* **Task goal**
Among the entries below, which lines include the string "Repeated"? Show each one.

* **Material for this exercise**
★ ★ ★ ★ ★
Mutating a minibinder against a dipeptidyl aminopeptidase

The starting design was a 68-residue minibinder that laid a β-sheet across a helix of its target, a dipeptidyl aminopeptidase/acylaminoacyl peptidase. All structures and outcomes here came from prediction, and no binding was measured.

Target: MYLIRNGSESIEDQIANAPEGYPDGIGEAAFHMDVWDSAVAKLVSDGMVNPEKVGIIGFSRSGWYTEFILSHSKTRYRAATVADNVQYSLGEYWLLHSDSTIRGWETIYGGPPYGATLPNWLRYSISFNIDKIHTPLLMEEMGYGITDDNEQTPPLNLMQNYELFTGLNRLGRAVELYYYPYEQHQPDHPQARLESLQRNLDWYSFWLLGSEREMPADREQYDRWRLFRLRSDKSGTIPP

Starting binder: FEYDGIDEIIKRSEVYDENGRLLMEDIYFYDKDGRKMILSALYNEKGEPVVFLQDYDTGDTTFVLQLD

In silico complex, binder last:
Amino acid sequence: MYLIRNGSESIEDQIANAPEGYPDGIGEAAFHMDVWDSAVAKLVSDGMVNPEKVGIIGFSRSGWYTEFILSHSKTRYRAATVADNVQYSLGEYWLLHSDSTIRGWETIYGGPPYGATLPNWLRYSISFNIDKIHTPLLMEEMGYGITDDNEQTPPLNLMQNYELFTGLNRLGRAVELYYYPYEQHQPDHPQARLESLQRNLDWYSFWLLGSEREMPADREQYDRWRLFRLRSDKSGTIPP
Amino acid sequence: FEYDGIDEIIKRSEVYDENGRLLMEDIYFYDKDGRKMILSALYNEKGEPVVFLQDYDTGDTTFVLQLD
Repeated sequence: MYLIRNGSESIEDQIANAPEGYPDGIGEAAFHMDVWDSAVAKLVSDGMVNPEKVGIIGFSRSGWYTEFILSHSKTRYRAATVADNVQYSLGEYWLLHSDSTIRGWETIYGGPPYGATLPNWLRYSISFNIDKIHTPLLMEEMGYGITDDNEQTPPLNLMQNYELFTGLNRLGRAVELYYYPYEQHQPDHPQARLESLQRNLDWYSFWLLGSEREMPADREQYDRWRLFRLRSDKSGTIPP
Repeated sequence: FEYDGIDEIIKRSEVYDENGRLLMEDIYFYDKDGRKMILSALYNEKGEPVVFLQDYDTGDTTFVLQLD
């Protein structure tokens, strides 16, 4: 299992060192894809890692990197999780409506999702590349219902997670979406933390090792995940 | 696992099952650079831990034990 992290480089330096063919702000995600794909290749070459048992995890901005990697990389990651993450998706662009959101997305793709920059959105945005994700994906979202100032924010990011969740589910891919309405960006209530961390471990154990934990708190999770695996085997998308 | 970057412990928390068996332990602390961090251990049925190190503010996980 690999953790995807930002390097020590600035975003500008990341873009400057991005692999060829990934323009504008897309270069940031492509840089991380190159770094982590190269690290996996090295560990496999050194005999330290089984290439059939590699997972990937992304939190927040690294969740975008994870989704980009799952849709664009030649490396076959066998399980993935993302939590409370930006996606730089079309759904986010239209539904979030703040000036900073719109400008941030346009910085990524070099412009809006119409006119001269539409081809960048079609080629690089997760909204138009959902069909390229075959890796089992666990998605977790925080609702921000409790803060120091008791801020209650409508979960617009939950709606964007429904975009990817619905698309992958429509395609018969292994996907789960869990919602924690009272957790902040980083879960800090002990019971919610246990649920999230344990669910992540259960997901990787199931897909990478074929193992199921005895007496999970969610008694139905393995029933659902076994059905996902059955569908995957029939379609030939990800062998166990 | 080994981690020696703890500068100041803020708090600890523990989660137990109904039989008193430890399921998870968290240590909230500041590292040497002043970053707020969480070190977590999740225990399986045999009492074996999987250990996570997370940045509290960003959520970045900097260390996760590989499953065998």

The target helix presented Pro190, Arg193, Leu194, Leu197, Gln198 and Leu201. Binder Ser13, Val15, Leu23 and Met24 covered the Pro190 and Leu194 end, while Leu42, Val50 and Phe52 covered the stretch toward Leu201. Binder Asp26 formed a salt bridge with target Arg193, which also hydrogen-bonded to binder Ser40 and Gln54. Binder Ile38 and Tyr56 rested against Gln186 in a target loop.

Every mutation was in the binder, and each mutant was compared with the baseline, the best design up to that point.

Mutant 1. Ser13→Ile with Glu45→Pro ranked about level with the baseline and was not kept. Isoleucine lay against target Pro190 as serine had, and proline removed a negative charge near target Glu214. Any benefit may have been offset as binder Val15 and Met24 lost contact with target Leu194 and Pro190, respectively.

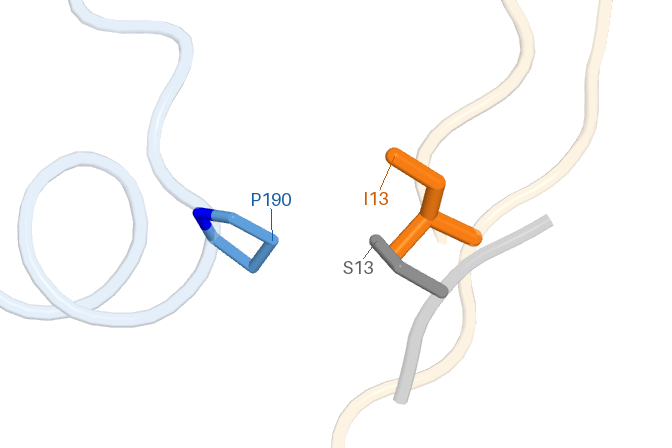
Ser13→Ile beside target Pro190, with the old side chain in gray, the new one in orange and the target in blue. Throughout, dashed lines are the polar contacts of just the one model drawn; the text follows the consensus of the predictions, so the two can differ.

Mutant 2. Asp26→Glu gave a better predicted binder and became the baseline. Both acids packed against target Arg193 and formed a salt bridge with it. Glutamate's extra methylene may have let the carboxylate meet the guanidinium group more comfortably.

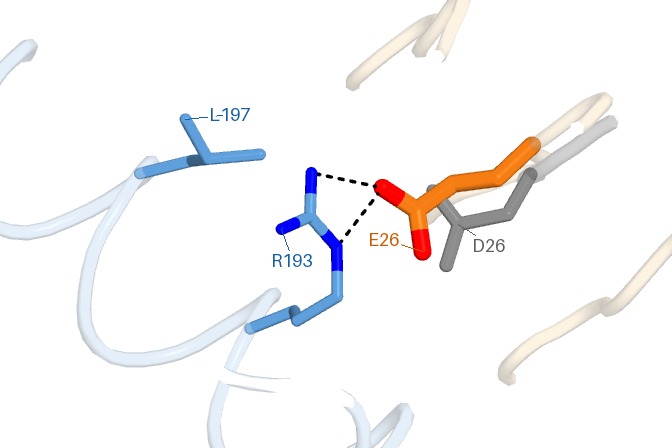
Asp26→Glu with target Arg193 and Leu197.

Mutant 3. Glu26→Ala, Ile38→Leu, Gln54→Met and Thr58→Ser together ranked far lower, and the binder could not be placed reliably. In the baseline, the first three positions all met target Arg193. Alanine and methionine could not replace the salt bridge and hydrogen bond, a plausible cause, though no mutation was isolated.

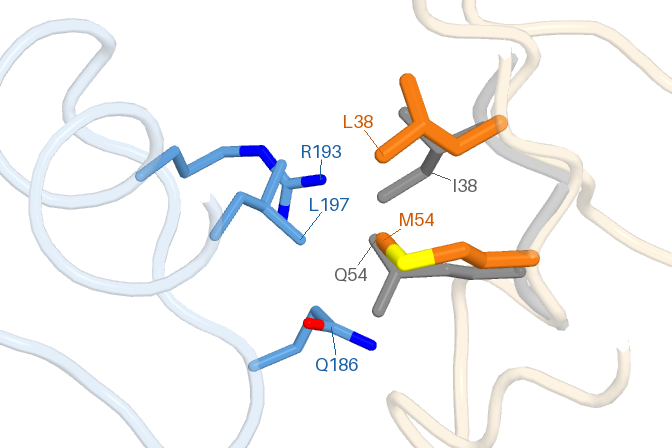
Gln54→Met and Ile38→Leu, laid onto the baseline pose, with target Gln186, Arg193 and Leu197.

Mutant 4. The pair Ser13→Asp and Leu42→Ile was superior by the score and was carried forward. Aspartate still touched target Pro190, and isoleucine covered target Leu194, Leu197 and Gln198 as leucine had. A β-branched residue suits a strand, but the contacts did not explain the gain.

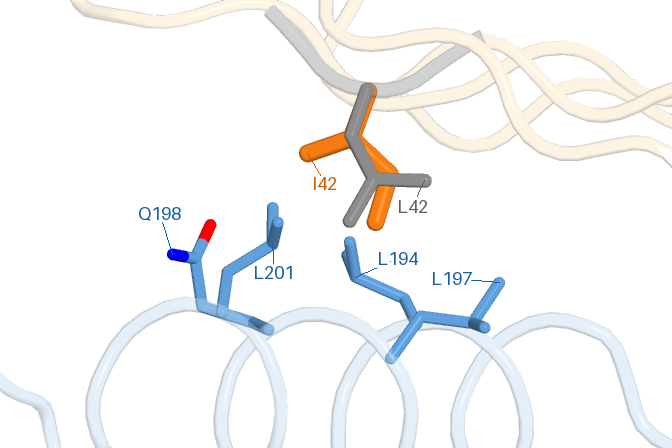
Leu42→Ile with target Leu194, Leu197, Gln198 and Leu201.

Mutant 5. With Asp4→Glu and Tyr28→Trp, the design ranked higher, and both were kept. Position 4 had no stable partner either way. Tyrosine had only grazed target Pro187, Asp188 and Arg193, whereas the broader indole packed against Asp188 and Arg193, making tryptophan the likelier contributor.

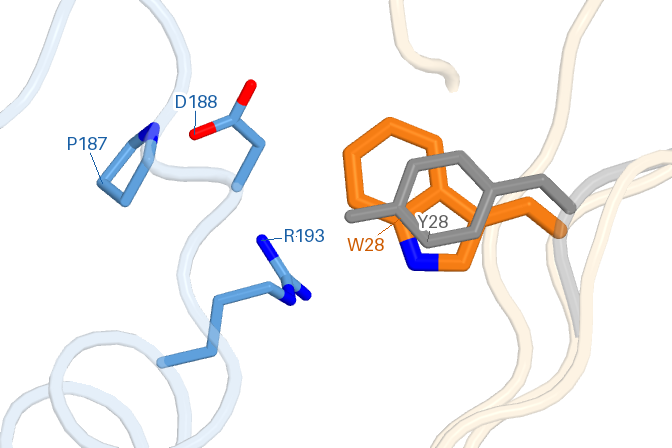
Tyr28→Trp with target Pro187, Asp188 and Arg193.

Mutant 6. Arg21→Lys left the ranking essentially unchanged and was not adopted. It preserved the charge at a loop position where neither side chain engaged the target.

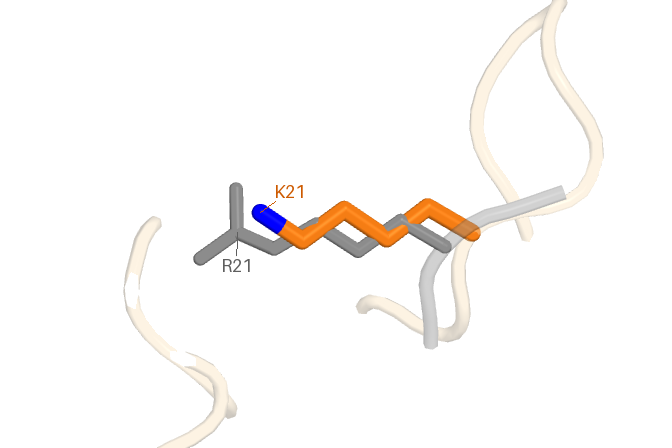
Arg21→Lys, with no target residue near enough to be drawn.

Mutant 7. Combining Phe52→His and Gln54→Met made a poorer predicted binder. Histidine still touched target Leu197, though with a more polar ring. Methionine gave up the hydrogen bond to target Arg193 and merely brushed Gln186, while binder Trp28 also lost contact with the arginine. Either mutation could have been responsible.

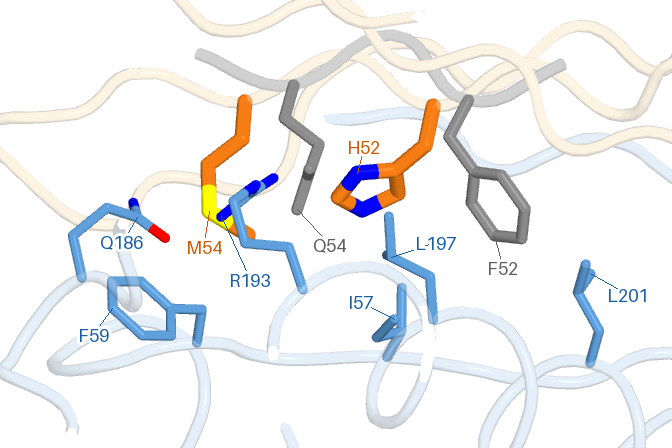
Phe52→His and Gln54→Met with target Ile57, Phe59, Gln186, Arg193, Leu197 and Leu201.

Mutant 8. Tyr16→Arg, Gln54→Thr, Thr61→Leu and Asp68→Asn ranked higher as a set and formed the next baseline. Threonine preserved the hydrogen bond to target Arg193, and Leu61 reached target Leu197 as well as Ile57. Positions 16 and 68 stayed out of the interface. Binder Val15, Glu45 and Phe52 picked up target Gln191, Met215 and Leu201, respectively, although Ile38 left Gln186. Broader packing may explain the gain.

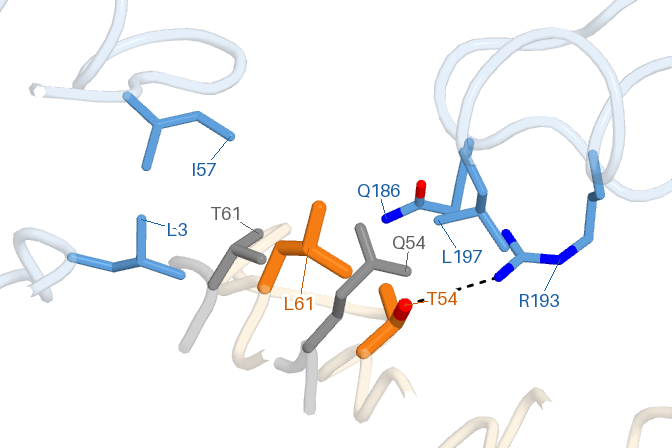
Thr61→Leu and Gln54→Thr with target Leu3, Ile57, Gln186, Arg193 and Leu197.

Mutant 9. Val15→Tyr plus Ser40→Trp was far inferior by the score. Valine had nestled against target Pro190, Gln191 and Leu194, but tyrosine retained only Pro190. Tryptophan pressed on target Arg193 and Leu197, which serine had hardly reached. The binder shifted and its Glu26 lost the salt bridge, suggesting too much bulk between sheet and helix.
★ ★ ★ ★ ★
* **Finished exercise**
Repeated sequence: MYLIRNGSESIEDQIANAPEGYPDGIGEAAFHMDVWDSAVAKLVSDGMVNPEKVGIIGFSRSGWYTEFILSHSKTRYRAATVADNVQYSLGEYWLLHSDSTIRGWETIYGGPPYGATLPNWLRYSISFNIDKIHTPLLMEEMGYGITDDNEQTPPLNLMQNYELFTGLNRLGRAVELYYYPYEQHQPDHPQARLESLQRNLDWYSFWLLGSEREMPADREQYDRWRLFRLRSDKSGTIPP
Repeated sequence: FEYDGIDEIIKRSEVYDENGRLLMEDIYFYDKDGRKMILSALYNEKGEPVVFLQDYDTGDTTFVLQLD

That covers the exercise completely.